How is the porosity of gas diffusion layers characterized?
Different techniques such as mercury intrusion porosimetry, gas permeability measurements, liquid displacement, and image analysis through scanning electron microscopy are used to characterize the porosity of gas diffusion layers. Each method comes with advantages and disadvantages, and the choice of particular method depends on the type of GDL material, desired accuracy and porosity metrics, and the equipment at hand.
Mercury Intrusion Porosimetry
Mercury intrusion porosimetry (MIP) is used to analyze the porosity and pore size distribution of porous materials. MIP can measure pores ranging from approximately 3 nm to 1000 μm, exceeding the limits of gas physisorption techniques at 500 nm. It provides insights into both hydrophobic and hydrophilic pore volumes, crucial for understanding the material’s characteristics.

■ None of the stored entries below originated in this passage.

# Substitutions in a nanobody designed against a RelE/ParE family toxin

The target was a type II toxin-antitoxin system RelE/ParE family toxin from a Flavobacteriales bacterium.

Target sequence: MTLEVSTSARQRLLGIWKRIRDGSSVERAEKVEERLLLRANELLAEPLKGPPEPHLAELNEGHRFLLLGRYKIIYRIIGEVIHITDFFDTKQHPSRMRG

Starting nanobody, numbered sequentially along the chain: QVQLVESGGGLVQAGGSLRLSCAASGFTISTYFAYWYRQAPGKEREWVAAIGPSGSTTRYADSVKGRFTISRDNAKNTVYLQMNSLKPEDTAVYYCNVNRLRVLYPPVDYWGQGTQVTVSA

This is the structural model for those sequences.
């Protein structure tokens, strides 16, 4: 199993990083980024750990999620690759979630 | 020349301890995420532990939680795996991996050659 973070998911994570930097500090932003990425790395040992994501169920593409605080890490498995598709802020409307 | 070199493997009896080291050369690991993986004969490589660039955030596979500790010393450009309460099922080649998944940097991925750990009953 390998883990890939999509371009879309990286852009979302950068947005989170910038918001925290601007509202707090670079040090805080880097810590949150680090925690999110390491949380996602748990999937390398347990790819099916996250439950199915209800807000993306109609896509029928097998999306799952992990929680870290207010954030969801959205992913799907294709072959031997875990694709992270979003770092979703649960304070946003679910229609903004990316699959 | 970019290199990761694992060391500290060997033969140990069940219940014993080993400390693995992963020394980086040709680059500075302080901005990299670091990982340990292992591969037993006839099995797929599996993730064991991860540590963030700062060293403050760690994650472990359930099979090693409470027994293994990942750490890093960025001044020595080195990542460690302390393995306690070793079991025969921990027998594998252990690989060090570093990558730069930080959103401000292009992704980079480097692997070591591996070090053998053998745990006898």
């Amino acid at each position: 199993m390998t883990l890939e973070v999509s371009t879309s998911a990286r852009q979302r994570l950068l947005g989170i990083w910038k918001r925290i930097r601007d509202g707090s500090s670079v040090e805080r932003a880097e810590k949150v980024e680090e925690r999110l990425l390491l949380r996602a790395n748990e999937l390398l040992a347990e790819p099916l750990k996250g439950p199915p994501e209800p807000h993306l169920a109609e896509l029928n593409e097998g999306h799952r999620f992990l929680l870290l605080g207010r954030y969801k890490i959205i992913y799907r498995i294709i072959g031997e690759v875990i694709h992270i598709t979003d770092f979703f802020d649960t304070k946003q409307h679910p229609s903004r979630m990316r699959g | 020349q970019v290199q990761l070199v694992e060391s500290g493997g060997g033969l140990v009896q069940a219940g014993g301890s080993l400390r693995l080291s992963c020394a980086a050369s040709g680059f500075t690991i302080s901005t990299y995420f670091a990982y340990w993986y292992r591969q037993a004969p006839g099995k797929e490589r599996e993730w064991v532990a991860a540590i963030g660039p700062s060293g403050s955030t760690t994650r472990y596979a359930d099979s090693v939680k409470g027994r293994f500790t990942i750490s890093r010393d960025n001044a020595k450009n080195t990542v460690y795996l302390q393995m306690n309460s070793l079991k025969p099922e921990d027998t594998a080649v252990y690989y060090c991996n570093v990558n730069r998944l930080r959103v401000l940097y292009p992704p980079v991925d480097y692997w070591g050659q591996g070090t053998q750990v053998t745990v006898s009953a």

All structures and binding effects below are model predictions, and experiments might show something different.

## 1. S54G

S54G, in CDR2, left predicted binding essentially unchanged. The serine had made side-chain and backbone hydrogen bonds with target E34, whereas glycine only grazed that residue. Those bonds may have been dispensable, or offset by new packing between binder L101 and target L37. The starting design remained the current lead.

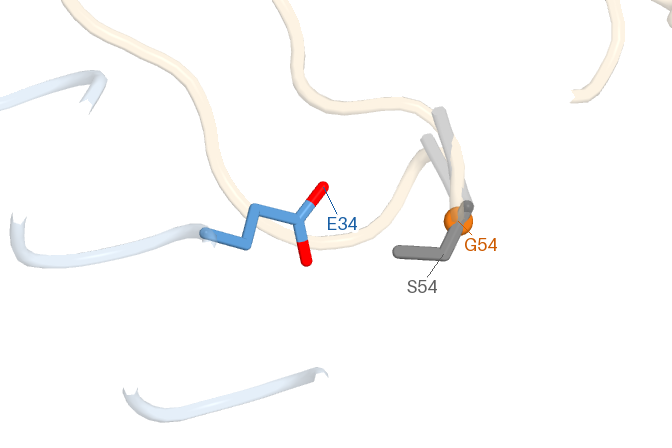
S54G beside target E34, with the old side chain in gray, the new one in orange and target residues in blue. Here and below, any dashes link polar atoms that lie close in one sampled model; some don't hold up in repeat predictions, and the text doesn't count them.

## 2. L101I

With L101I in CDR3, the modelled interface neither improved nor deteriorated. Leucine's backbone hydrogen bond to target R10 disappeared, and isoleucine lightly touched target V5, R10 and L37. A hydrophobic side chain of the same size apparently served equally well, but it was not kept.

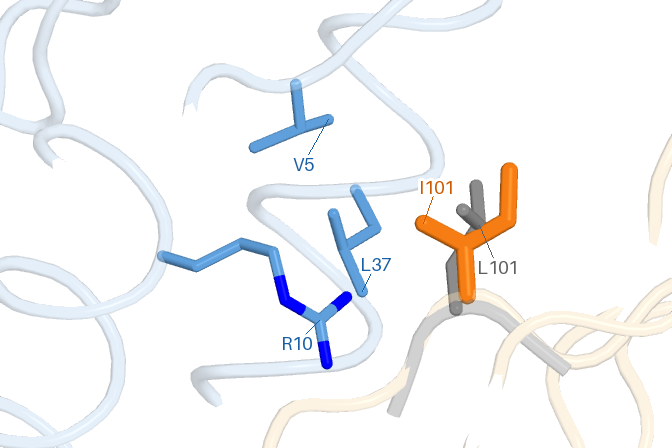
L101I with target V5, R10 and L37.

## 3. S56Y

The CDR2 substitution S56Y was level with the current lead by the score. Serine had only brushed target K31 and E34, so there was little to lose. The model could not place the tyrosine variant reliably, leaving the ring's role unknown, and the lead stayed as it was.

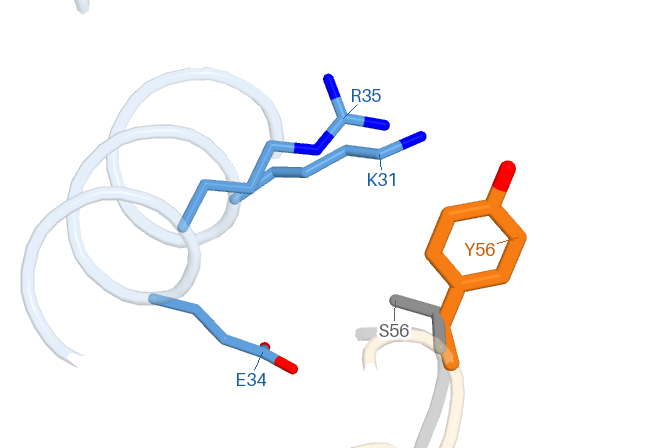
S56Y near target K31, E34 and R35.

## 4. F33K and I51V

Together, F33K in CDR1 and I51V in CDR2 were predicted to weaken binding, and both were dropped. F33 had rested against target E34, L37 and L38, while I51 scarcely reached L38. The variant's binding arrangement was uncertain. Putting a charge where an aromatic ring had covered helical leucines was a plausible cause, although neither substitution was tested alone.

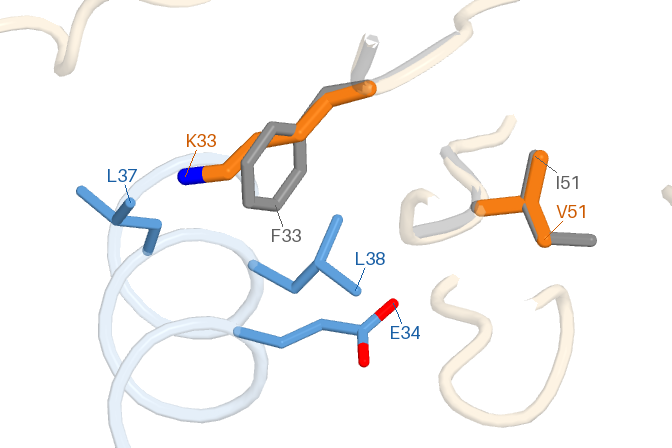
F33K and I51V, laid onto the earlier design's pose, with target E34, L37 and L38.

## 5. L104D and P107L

For reference, our LINQCELL graphitized carbon fiber paper GDLs have pores with internal widths more than 100 nm.
In MIP, the sample is subjected to high pressures, which forces mercury to infiltrate the material’s pores. The sample is placed in a vacuumed glass tube to make sure that only mercury is present. The initial volume of mercury is measured. Then, pressure is applied to allow mercury to penetrate the larger pores first, with the volume of intrusion recorded. This applied pressure is increased gradually, causing the mercury to fill smaller pores until a capillary pressure versus saturation curve is generated. This data helps determine total connected porosity, pore ares volume, pore size distribution, and apparent density. Although MIP is effective, accurate detection of total pore volume may be challenging, especially for samples with smaller pores, necessitating the use of different fluids like water or kerosene for more precise results.
Gas Permeability Measurements
Gas permeability in a porous medium refers to its capacity to allow gases to flow through its open pores. This property is crucial in various applications, particularly in fuel cells where efficient gas diffusion through the gas diffusion layer is important for optimum catalytic reactions.

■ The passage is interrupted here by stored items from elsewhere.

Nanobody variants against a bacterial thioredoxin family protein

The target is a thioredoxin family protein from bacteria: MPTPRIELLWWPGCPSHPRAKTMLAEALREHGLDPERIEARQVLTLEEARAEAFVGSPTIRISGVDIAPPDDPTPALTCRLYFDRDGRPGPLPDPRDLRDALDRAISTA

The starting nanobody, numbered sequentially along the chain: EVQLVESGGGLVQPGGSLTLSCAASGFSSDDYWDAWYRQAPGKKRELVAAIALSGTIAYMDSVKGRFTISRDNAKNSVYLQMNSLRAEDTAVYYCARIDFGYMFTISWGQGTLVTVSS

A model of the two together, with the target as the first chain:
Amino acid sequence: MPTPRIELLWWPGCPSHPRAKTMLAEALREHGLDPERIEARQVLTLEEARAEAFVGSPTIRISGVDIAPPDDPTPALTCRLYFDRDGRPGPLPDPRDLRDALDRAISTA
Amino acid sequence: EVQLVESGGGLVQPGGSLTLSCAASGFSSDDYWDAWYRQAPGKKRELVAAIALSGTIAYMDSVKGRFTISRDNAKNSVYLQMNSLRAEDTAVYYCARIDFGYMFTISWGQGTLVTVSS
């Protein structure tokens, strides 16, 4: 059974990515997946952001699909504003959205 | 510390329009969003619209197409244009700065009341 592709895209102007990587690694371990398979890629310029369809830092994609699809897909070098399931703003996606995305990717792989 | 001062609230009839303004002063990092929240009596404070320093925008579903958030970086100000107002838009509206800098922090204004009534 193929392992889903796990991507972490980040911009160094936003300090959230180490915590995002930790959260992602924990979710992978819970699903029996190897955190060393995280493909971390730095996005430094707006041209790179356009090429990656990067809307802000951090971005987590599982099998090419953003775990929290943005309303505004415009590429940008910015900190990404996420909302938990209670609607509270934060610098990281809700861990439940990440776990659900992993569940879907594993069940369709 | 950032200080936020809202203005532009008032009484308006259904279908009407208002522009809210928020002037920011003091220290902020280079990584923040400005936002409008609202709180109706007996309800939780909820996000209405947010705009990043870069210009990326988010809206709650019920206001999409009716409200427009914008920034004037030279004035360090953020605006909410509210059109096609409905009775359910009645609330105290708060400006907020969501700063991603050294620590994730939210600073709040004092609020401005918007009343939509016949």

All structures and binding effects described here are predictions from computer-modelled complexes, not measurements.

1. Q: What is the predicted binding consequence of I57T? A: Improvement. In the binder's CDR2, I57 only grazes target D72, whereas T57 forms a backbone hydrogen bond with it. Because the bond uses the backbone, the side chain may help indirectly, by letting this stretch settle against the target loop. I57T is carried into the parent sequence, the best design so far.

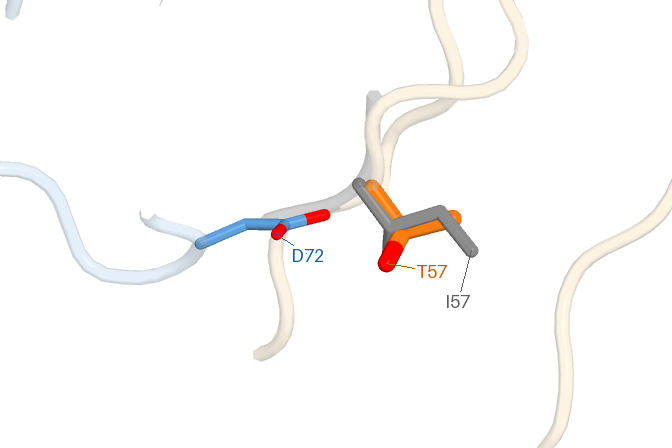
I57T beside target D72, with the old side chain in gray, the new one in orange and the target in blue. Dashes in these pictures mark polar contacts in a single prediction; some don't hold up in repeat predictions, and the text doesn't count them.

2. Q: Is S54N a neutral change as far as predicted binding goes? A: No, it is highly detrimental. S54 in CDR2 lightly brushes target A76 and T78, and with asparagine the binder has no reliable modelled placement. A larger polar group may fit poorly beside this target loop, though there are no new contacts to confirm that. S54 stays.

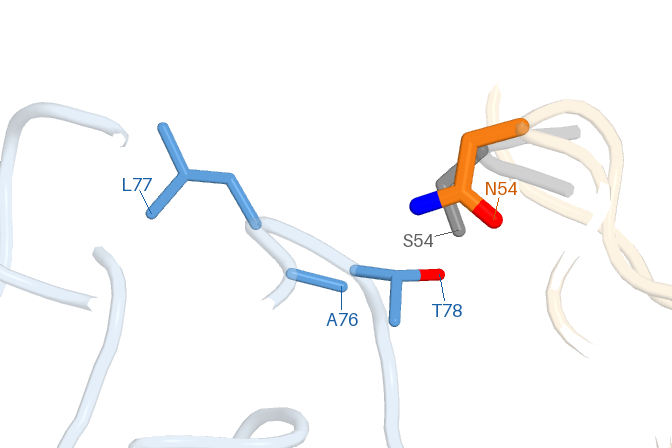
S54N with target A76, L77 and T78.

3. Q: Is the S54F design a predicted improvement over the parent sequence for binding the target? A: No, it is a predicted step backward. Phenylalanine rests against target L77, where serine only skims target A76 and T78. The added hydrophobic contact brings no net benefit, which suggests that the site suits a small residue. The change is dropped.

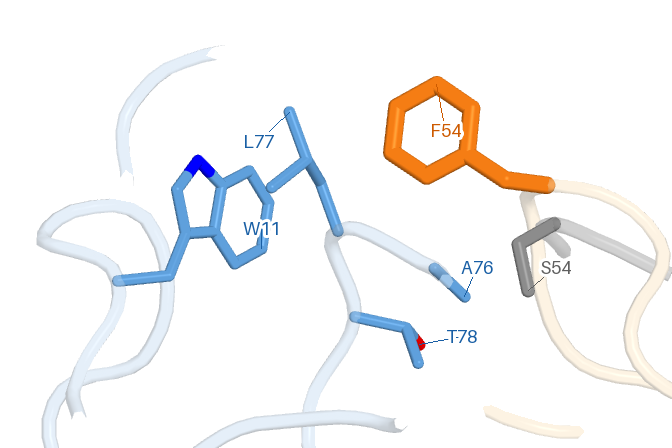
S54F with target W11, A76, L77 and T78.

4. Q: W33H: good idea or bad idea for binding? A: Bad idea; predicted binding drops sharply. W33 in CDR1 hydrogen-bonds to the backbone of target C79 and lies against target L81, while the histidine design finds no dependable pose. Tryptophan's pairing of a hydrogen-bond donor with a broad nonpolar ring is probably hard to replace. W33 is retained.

The Gurley porosity technique is one of the most common methods to measure the gas permeability of gas diffusion layers. In this method, a Gurley apparatus, which assesses the time it takes for air to pass through a sample under controlled conditions, is used. This technique is suitable for materials with air permeance ranging from 0.1 to 100 µm/Pa⋅s but may not work well with rough surfaces that could cause leakage during testing.

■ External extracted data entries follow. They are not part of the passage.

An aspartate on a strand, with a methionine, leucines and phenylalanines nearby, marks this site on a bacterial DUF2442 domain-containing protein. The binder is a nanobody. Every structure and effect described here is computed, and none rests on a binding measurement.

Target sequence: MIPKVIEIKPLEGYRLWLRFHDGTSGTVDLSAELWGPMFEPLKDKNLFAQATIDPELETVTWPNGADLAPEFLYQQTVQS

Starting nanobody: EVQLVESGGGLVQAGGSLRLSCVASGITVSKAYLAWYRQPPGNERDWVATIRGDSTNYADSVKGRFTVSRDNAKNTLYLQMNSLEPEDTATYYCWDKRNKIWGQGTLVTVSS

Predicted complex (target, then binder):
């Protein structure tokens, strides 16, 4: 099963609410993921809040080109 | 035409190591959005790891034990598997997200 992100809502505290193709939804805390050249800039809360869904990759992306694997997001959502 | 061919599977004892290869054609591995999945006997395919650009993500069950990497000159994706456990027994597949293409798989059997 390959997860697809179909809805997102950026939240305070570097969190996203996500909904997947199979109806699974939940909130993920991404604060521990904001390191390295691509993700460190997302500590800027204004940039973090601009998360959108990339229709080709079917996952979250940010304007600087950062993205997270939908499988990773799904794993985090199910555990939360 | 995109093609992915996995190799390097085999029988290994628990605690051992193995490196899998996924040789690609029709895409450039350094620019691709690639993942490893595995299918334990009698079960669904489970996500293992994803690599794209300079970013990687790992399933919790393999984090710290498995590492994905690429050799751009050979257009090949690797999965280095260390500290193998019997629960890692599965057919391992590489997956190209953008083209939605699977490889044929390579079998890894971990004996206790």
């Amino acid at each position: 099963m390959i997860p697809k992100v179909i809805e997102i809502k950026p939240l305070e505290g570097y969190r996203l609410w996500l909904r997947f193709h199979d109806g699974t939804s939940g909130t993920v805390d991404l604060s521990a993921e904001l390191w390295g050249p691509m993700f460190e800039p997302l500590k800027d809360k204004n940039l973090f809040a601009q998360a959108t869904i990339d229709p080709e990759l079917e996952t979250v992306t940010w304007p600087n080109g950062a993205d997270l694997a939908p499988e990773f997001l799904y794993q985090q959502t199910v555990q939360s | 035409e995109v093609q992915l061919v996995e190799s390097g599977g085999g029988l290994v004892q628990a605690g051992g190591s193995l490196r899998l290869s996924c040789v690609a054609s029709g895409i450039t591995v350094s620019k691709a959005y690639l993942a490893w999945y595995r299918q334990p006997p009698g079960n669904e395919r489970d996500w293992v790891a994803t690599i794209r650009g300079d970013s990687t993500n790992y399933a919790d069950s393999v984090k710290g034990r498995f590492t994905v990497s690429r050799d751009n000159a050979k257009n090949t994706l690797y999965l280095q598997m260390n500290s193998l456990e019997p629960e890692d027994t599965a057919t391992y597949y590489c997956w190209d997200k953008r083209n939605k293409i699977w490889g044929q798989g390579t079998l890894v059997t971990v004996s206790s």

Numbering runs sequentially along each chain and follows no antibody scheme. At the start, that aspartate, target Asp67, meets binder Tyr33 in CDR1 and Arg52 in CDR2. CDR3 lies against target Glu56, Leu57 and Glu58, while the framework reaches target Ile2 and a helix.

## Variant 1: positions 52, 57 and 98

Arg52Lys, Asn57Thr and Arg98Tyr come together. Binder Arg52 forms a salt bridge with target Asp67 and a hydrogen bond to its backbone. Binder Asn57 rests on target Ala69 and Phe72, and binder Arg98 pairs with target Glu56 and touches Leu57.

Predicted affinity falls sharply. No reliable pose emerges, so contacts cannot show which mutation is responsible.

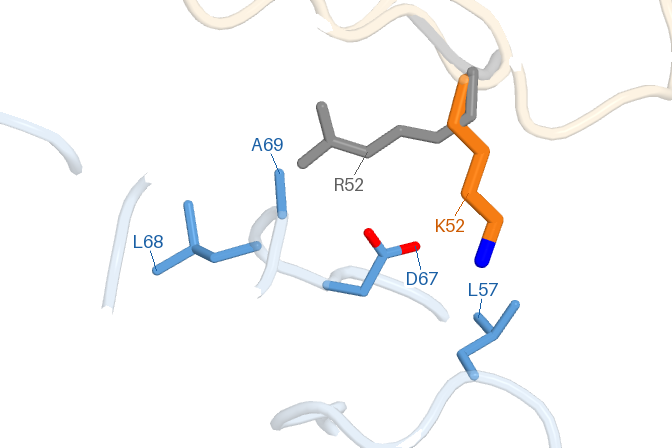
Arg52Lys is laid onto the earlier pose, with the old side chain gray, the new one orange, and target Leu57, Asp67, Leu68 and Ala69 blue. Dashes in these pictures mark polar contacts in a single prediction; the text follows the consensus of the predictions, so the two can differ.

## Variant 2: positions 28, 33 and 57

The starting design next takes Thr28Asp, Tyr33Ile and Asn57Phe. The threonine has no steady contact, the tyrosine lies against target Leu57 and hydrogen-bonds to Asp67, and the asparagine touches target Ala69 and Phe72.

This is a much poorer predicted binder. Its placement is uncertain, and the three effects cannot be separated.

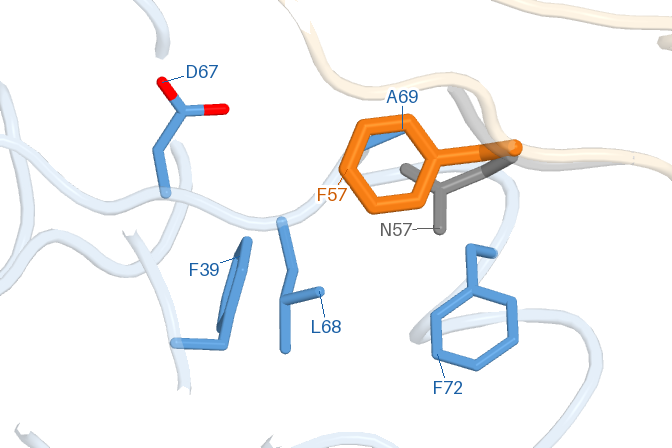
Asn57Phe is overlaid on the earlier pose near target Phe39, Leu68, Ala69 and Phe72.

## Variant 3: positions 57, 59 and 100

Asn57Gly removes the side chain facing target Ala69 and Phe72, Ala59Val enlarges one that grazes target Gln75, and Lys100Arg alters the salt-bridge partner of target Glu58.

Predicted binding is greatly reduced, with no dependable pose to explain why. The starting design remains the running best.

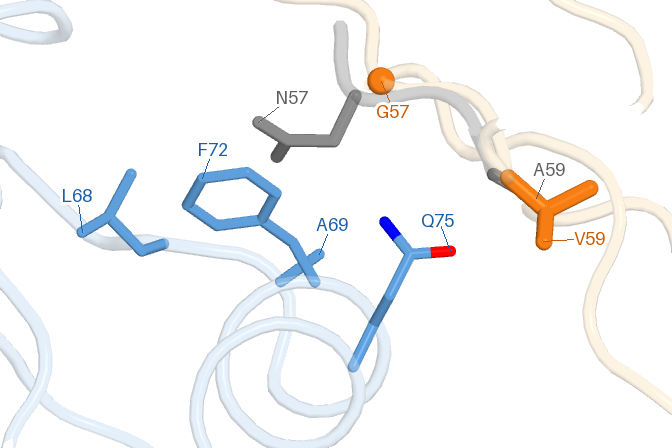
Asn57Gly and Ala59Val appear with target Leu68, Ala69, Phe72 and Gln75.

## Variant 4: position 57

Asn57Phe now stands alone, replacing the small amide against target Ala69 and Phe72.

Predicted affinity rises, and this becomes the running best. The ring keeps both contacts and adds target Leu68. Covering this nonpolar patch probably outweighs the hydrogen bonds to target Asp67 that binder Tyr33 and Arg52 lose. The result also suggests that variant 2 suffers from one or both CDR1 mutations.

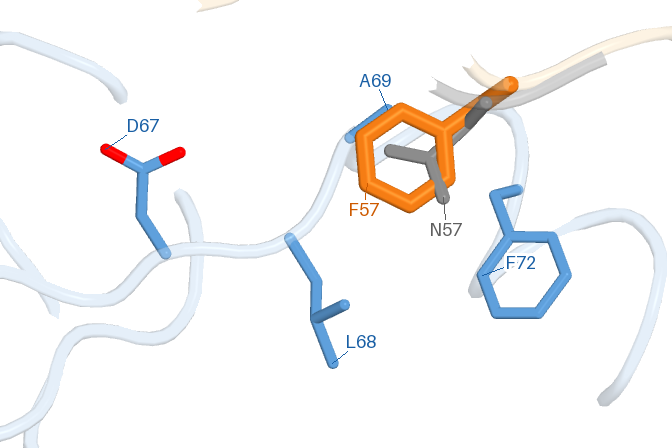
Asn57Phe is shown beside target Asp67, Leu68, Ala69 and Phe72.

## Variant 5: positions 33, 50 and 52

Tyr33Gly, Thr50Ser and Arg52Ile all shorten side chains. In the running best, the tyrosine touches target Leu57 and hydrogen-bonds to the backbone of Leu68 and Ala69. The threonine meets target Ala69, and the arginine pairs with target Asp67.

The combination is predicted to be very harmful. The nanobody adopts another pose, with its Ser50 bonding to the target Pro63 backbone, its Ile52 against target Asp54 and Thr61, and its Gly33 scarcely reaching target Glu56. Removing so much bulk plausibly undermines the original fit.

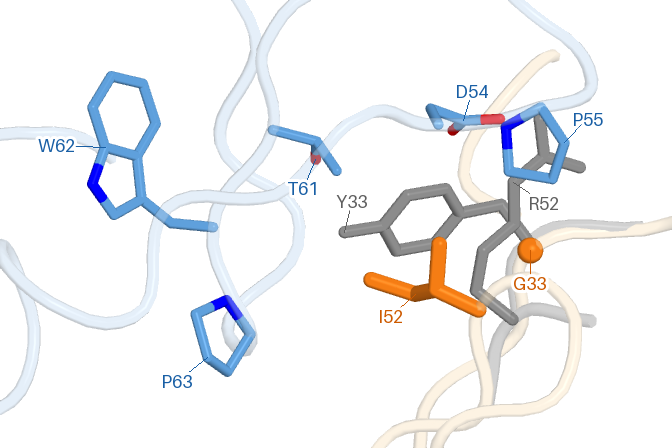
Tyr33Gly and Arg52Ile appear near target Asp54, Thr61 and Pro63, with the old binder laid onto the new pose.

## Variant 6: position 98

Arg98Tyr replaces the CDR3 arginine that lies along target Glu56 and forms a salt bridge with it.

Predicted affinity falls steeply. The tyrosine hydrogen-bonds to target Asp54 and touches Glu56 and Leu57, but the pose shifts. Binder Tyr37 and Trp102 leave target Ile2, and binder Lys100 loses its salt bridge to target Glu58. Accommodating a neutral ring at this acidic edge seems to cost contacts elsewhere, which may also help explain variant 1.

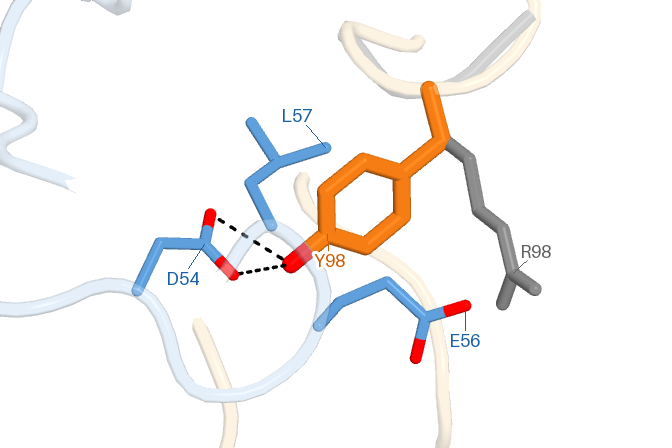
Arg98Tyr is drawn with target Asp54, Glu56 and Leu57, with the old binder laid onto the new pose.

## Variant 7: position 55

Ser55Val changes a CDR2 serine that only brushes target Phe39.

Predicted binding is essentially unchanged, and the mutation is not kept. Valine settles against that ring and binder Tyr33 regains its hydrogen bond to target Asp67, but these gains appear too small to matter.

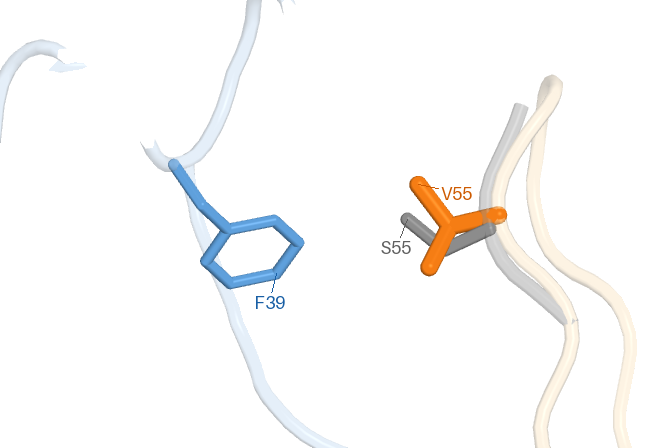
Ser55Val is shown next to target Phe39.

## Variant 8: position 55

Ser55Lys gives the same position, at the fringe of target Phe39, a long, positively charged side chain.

During the test, the sample is placed in the Gurley apparatus, which is then filled with compressed air. The air is forced through the sample, and the time it takes for a set amount of air to pass through indicates the material’s porosity. Gas permeability is expressed in Gurley seconds or Gurley units. According ISO 5636-5:2003, Gurley permeability is the time required for 100 cm³ of air to pass through 1 in² of the material under standardized pressure conditions.
Imaging through Scanning Electron Microscopy
The pore characteristics of gas diffusion layers can also be studied through imaging techniques, including scanning electron microscopy (SEM). SEM works by scanning a focused beam of electrons across the surface of the sample. As the electrons interact with the atoms in the material, they generate signals such as secondary electrons, backscattered electrons, and characteristic X-rays. These signals are then detected and used to create high-resolution images of the sample’s surface.
Through SEM analysis, pore properties, such as pore size distribution, pore shape, pore connectivity, and pore interconnectivity are reported. This information is invaluable for understanding the structure–property relationships of gas diffusion layer and optimizing their performance for fuel cells and water electrolyzers.